EXERCISE AIM: Look through the records and copy every line in which "that" appears.

DATASET:
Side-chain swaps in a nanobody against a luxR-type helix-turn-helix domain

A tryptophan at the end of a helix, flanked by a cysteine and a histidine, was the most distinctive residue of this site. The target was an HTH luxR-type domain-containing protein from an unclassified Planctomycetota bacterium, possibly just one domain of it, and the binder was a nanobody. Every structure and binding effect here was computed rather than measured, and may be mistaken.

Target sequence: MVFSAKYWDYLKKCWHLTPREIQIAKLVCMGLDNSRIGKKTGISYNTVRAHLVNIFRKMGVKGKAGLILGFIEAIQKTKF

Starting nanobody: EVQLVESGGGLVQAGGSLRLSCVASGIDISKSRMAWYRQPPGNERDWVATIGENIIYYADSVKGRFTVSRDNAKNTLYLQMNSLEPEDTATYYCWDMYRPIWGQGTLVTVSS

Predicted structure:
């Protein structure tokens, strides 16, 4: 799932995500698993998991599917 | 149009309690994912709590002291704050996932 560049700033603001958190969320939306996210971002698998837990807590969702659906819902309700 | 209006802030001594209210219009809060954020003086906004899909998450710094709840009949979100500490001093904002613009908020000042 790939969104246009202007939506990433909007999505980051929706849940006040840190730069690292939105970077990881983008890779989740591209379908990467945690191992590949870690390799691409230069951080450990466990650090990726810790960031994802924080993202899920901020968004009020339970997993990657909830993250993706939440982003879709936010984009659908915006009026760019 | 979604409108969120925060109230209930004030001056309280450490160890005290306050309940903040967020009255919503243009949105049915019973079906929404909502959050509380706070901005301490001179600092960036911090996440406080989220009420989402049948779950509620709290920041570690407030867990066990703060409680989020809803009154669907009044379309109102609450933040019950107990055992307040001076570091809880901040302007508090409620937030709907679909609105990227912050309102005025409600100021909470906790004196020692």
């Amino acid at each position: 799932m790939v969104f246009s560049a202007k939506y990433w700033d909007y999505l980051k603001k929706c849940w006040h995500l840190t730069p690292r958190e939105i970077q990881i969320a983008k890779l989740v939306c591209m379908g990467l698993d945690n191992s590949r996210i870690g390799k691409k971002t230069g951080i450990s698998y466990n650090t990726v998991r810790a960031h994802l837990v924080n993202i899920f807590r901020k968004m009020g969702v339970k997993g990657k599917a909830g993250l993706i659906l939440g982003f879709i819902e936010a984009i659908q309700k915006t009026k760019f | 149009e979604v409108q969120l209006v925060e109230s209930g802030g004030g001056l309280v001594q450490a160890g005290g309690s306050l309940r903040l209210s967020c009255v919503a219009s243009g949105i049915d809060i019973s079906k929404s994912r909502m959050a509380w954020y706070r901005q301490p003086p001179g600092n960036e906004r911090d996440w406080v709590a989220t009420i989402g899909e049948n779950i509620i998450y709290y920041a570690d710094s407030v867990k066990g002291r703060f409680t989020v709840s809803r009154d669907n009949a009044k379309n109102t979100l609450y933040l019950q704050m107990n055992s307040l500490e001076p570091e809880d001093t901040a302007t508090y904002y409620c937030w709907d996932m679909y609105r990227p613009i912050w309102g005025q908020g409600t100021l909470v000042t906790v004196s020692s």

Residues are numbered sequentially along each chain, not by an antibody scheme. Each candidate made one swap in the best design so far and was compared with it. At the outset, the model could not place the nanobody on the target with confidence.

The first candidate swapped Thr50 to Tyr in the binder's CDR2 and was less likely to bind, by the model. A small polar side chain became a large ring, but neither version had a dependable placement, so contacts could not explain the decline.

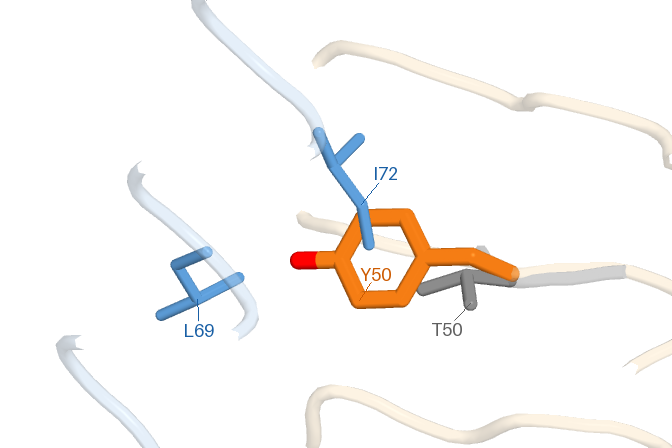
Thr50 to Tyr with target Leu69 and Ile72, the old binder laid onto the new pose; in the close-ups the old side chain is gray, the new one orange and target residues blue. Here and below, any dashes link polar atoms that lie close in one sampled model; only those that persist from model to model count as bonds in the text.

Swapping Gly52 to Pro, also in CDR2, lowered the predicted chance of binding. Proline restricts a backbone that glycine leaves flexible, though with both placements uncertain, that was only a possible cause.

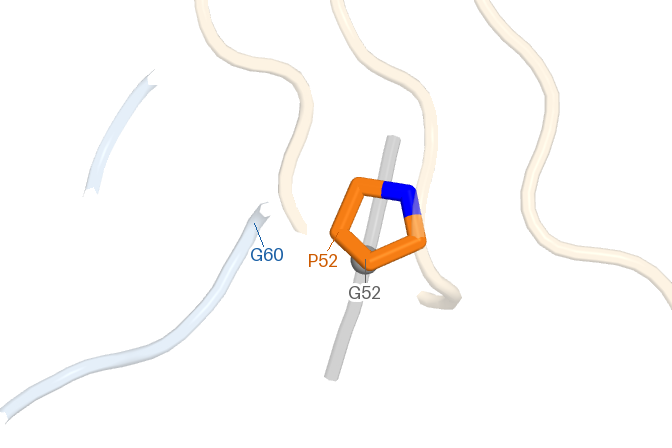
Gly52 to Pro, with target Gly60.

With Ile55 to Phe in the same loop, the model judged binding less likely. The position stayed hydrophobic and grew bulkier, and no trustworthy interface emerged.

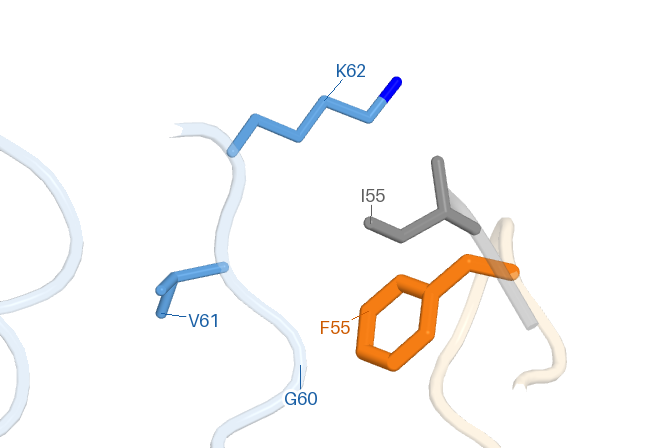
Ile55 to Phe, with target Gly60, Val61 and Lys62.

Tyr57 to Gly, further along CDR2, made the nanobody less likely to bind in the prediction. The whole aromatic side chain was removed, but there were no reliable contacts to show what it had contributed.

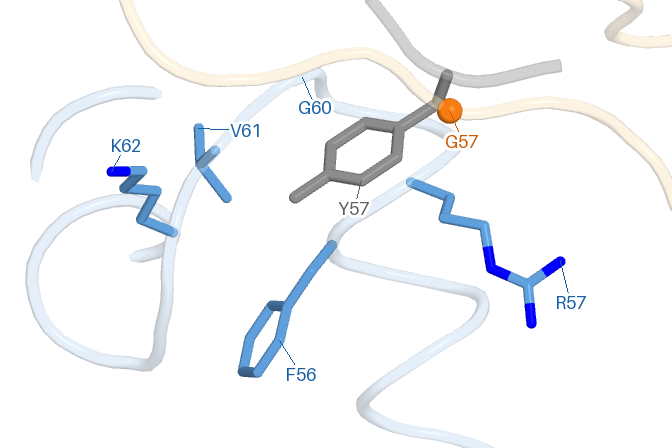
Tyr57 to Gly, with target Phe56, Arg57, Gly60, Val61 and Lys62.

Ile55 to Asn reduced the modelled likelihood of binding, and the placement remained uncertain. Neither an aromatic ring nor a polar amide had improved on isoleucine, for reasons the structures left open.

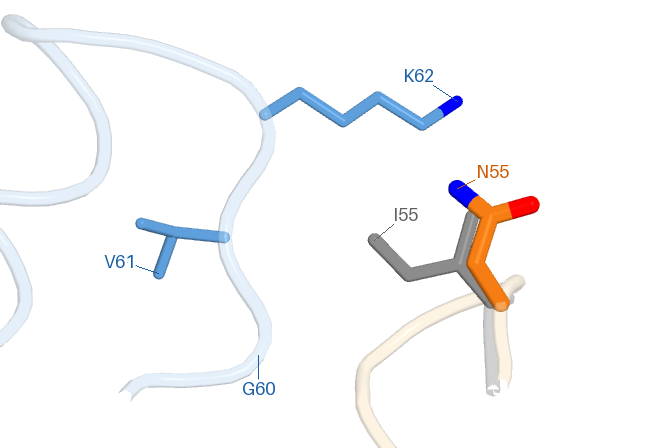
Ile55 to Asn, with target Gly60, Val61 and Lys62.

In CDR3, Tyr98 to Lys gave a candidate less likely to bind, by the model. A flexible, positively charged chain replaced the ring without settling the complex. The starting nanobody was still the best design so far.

SOLUTION TO THIS EXERCISE:
Thr50 to Tyr with target Leu69 and Ile72, the old binder laid onto the new pose; in the close-ups the old side chain is gray, the new one orange and target residues blue. Here and below, any dashes link polar atoms that lie close in one sampled model; only those that persist from model to model count as bonds in the text.
Swapping Gly52 to Pro, also in CDR2, lowered the predicted chance of binding. Proline restricts a backbone that glycine leaves flexible, though with both placements uncertain, that was only a possible cause.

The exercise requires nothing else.